What this task involves: Once the pictures are removed, output the remaining entries exactly as given.

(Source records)
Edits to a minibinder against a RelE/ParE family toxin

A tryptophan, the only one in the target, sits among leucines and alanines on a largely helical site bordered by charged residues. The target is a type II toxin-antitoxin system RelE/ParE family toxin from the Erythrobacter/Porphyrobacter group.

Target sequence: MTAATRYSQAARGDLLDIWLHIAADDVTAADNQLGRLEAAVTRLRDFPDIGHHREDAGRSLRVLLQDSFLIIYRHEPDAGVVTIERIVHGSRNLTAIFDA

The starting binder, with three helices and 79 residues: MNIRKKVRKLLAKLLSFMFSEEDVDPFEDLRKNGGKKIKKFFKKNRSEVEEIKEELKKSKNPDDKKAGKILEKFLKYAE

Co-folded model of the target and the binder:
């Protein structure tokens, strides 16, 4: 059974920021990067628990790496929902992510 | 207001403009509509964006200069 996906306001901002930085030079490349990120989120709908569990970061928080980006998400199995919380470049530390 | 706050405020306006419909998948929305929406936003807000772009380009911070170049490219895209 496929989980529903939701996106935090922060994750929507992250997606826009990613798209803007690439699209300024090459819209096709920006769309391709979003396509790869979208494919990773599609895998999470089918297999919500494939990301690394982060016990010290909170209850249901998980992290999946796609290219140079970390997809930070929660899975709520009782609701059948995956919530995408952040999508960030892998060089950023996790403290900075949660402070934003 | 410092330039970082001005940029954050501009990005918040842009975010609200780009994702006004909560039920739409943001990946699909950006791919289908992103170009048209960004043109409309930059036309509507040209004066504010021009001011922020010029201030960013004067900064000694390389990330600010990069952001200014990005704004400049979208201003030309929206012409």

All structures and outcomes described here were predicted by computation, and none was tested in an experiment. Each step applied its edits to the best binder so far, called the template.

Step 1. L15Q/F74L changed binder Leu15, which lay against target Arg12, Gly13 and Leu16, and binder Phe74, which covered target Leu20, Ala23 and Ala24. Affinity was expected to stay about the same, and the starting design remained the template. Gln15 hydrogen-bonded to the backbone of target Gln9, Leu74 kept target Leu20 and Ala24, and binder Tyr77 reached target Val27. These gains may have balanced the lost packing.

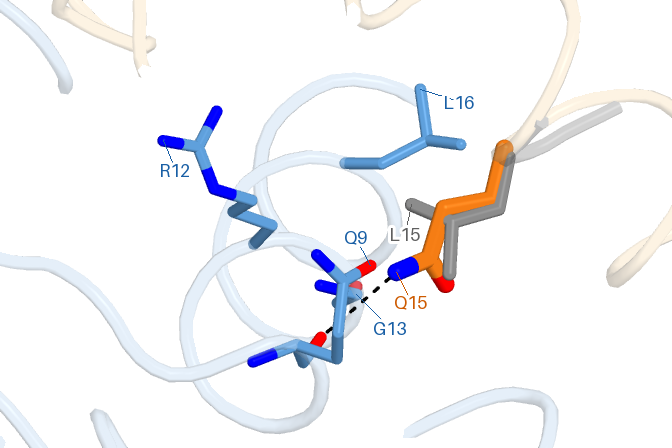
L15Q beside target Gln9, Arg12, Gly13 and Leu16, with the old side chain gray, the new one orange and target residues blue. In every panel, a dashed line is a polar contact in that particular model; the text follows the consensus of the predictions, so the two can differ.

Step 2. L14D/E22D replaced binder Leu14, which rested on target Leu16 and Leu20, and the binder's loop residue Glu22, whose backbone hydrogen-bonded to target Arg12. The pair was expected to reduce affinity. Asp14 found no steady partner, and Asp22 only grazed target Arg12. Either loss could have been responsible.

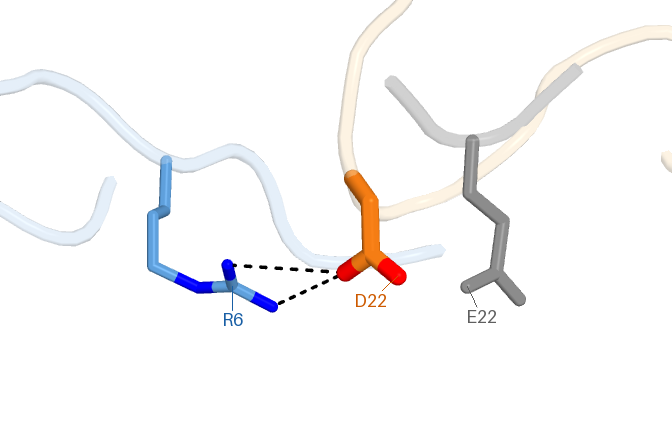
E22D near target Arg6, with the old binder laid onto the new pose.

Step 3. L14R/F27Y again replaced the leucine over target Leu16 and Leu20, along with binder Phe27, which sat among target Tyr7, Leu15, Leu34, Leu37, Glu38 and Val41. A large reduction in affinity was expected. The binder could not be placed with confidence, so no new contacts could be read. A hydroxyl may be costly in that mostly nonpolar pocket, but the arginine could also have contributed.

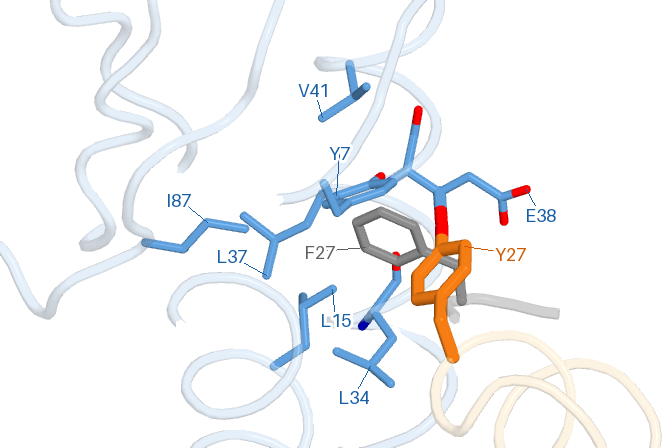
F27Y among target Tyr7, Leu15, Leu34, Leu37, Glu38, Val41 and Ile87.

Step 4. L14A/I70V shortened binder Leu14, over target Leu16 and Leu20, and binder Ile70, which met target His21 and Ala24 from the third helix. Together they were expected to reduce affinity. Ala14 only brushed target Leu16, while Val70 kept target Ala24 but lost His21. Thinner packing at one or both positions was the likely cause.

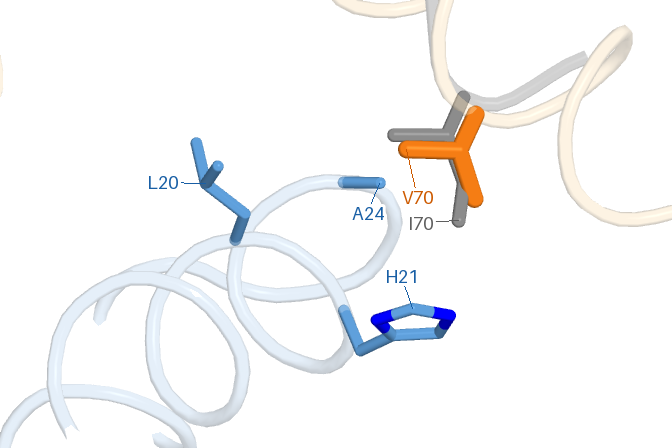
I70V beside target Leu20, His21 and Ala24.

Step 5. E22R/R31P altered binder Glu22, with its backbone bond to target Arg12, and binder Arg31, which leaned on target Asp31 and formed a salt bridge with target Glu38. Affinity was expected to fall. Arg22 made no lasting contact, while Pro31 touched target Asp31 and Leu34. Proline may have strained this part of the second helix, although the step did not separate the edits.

Exercise response:
Edits to a minibinder against a RelE/ParE family toxin

A tryptophan, the only one in the target, sits among leucines and alanines on a largely helical site bordered by charged residues. The target is a type II toxin-antitoxin system RelE/ParE family toxin from the Erythrobacter/Porphyrobacter group.

Target sequence: MTAATRYSQAARGDLLDIWLHIAADDVTAADNQLGRLEAAVTRLRDFPDIGHHREDAGRSLRVLLQDSFLIIYRHEPDAGVVTIERIVHGSRNLTAIFDA

The starting binder, with three helices and 79 residues: MNIRKKVRKLLAKLLSFMFSEEDVDPFEDLRKNGGKKIKKFFKKNRSEVEEIKEELKKSKNPDDKKAGKILEKFLKYAE

Co-folded model of the target and the binder:
């Protein structure tokens, strides 16, 4: 059974920021990067628990790496929902992510 | 207001403009509509964006200069 996906306001901002930085030079490349990120989120709908569990970061928080980006998400199995919380470049530390 | 706050405020306006419909998948929305929406936003807000772009380009911070170049490219895209 496929989980529903939701996106935090922060994750929507992250997606826009990613798209803007690439699209300024090459819209096709920006769309391709979003396509790869979208494919990773599609895998999470089918297999919500494939990301690394982060016990010290909170209850249901998980992290999946796609290219140079970390997809930070929660899975709520009782609701059948995956919530995408952040999508960030892998060089950023996790403290900075949660402070934003 | 410092330039970082001005940029954050501009990005918040842009975010609200780009994702006004909560039920739409943001990946699909950006791919289908992103170009048209960004043109409309930059036309509507040209004066504010021009001011922020010029201030960013004067900064000694390389990330600010990069952001200014990005704004400049979208201003030309929206012409």

All structures and outcomes described here were predicted by computation, and none was tested in an experiment. Each step applied its edits to the best binder so far, called the template.

Step 1. L15Q/F74L changed binder Leu15, which lay against target Arg12, Gly13 and Leu16, and binder Phe74, which covered target Leu20, Ala23 and Ala24. Affinity was expected to stay about the same, and the starting design remained the template. Gln15 hydrogen-bonded to the backbone of target Gln9, Leu74 kept target Leu20 and Ala24, and binder Tyr77 reached target Val27. These gains may have balanced the lost packing.

L15Q beside target Gln9, Arg12, Gly13 and Leu16, with the old side chain gray, the new one orange and target residues blue. In every panel, a dashed line is a polar contact in that particular model; the text follows the consensus of the predictions, so the two can differ.

Step 2. L14D/E22D replaced binder Leu14, which rested on target Leu16 and Leu20, and the binder's loop residue Glu22, whose backbone hydrogen-bonded to target Arg12. The pair was expected to reduce affinity. Asp14 found no steady partner, and Asp22 only grazed target Arg12. Either loss could have been responsible.

E22D near target Arg6, with the old binder laid onto the new pose.

Step 3. L14R/F27Y again replaced the leucine over target Leu16 and Leu20, along with binder Phe27, which sat among target Tyr7, Leu15, Leu34, Leu37, Glu38 and Val41. A large reduction in affinity was expected. The binder could not be placed with confidence, so no new contacts could be read. A hydroxyl may be costly in that mostly nonpolar pocket, but the arginine could also have contributed.

F27Y among target Tyr7, Leu15, Leu34, Leu37, Glu38, Val41 and Ile87.

Step 4. L14A/I70V shortened binder Leu14, over target Leu16 and Leu20, and binder Ile70, which met target His21 and Ala24 from the third helix. Together they were expected to reduce affinity. Ala14 only brushed target Leu16, while Val70 kept target Ala24 but lost His21. Thinner packing at one or both positions was the likely cause.

I70V beside target Leu20, His21 and Ala24.

Step 5. E22R/R31P altered binder Glu22, with its backbone bond to target Arg12, and binder Arg31, which leaned on target Asp31 and formed a salt bridge with target Glu38. Affinity was expected to fall. Arg22 made no lasting contact, while Pro31 touched target Asp31 and Leu34. Proline may have strained this part of the second helix, although the step did not separate the edits.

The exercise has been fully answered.